Tuesday, December 05, 2006

Weird happenings in the finance world

Why is Morgan Stanley buying up hedge fund in the dozens recently, when Goldman Sachs has just created a hedge fund clone that will emulate hedge fund investments for only max. 1% of annual fees (versus 2%+20% performance in current hedge funds)? Hedge fund fees are bound to go DOWN.

In other interesting events of the finance world, I met with a managing director yesterday who heads some trading desks for a large investment bank in the City. I know him through a personal contact so he was very honest. He told me he would never go into investment banking if he was in my position, that it wasn't intellectually challenging and had no future. He said the future is in technology/automation and in Asia, in nothing else. If I can't stop it, he said trading is the way to go, all else would be useless, boring and terrible. Trading he said was still the least bad option, but a horrible environment for women. Very honest advice, but also a bit surprising to come out of someone who is in the job himself.
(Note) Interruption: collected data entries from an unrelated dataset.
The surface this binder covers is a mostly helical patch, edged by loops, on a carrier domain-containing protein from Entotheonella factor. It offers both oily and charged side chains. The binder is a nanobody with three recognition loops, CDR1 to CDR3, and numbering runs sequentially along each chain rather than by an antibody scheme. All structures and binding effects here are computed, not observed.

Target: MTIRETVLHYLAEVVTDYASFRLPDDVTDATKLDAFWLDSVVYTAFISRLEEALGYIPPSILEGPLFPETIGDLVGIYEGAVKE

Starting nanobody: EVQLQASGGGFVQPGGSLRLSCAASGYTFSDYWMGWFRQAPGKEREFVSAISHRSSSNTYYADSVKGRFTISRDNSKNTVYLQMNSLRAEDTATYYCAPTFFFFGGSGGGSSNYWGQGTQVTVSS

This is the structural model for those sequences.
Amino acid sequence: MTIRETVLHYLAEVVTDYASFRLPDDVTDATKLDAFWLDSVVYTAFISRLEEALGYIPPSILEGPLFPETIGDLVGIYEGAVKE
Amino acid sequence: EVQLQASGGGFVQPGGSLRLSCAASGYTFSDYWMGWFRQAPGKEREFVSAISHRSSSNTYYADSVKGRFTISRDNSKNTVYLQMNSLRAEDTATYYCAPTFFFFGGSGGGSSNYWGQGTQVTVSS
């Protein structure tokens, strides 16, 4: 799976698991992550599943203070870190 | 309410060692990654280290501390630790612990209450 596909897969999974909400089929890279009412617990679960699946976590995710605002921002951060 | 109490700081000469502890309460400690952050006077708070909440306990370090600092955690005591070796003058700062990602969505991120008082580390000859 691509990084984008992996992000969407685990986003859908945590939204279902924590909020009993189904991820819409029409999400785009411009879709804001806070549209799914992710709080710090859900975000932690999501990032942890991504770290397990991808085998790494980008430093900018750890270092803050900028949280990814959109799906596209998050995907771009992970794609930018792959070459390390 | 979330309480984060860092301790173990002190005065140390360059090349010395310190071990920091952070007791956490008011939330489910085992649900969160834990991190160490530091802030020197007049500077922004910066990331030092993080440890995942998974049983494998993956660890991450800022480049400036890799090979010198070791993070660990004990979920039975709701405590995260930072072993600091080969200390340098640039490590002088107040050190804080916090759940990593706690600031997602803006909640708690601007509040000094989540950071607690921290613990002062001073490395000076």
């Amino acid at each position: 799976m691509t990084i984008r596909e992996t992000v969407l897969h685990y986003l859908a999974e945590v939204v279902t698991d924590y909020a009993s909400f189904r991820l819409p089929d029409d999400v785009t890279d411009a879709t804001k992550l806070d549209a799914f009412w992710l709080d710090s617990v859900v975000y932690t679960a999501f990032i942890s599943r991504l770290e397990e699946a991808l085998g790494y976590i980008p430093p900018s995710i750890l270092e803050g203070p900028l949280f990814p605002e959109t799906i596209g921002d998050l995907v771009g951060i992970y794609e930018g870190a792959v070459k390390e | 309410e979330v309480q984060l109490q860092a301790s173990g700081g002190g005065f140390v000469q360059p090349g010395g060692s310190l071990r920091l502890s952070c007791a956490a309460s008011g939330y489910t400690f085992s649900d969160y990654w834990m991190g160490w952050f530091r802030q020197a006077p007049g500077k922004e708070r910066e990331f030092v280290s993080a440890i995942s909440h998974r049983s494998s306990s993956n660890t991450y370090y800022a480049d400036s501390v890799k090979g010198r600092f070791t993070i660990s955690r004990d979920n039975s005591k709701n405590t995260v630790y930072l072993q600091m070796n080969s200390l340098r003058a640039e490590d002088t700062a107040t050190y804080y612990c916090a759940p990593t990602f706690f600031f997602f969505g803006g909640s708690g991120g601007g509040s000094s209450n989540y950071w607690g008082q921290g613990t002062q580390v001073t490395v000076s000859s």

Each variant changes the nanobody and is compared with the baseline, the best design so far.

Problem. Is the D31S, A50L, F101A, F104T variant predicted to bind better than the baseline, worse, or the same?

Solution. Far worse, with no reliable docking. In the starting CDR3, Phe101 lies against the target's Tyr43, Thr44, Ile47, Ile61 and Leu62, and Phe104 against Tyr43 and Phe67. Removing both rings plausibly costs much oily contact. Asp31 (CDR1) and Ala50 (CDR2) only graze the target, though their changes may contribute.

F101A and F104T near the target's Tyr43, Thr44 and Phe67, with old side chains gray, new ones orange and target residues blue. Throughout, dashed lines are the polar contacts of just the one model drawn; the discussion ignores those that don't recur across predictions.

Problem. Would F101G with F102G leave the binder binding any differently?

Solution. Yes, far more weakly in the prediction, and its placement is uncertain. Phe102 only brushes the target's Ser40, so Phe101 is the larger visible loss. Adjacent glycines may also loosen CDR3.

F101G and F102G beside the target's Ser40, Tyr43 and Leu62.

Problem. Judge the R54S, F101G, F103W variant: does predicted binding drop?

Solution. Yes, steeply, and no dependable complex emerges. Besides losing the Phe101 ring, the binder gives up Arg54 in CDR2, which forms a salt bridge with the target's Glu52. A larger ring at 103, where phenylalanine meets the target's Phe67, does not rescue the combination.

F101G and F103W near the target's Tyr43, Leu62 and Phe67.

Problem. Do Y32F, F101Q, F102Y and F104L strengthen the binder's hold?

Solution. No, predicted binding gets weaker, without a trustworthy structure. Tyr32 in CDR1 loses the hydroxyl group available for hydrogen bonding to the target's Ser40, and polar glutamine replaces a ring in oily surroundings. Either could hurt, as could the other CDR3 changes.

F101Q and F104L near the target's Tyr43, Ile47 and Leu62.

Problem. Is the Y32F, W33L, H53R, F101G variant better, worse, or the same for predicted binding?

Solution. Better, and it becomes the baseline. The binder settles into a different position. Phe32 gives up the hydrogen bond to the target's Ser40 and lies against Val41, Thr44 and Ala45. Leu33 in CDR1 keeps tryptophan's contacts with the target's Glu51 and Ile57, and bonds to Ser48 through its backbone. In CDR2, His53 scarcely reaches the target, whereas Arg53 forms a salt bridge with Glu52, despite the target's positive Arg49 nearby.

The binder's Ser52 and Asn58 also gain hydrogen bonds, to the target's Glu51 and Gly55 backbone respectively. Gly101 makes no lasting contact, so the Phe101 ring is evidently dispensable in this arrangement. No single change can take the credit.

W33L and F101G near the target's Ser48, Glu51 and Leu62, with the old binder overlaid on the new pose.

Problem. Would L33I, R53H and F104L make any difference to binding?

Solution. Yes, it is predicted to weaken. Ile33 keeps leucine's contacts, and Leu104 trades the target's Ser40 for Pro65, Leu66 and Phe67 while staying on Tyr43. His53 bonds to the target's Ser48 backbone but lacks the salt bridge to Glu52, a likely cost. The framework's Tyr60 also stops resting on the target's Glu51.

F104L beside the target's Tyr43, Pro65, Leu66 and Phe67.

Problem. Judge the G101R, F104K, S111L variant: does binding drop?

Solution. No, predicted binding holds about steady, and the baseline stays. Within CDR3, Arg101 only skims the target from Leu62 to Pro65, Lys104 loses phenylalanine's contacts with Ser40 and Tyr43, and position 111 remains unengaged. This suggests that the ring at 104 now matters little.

In any case, I'm continuing my exploration of finance jobs and am slowly but surely finding out what I would like or not. On Friday Goldman Sachs is hosting a full day event for female MBAs in their offices that I'm attending, even though we have the accounting exam in the afternoon. The good thing about the exam is, there is less and less to study the lower you set your aspirations :-).

4 comments:

Anonymous said...

Hi Angie,

I am a LBS and Cambridge applicant. (Interviews all done, whew!) I have had very positive interactions with all the alums and students I have met from LBS. Unfortunately, I have not had any response from the Judge School to my requests to get in touch with female students. If you friend is willing to correspond with me, could you please pass on my email address? jamey1 at gmail.

Thanks so much!

Jamey

Anonymous said...

Hi Angie,

Did he mean that consulting would be much more interesting than IB? What are these weird finance fields you're talking about?

Anonymous said...

I have a different view.
Trading will get more automatized so, less brain.
On the other hand, IB is all about deals. You've been a consultant. You may think how to improve a company's value through a merger, how to gain a competitive advantage from that and so on.

Anonymous said...

Benny,

I disagree. Having worked in IB and in consulting I can tell you that in IB you don't use your brain at all. You make edits to powerpoint pages. Most of the deals you pitch make no sense, most of the MD-s just pitch companies so they have meetings to cultivate relationships for the future, and you know that 95% of your work will go to waste. Not very intellectual or motivating. The money is fantastic though.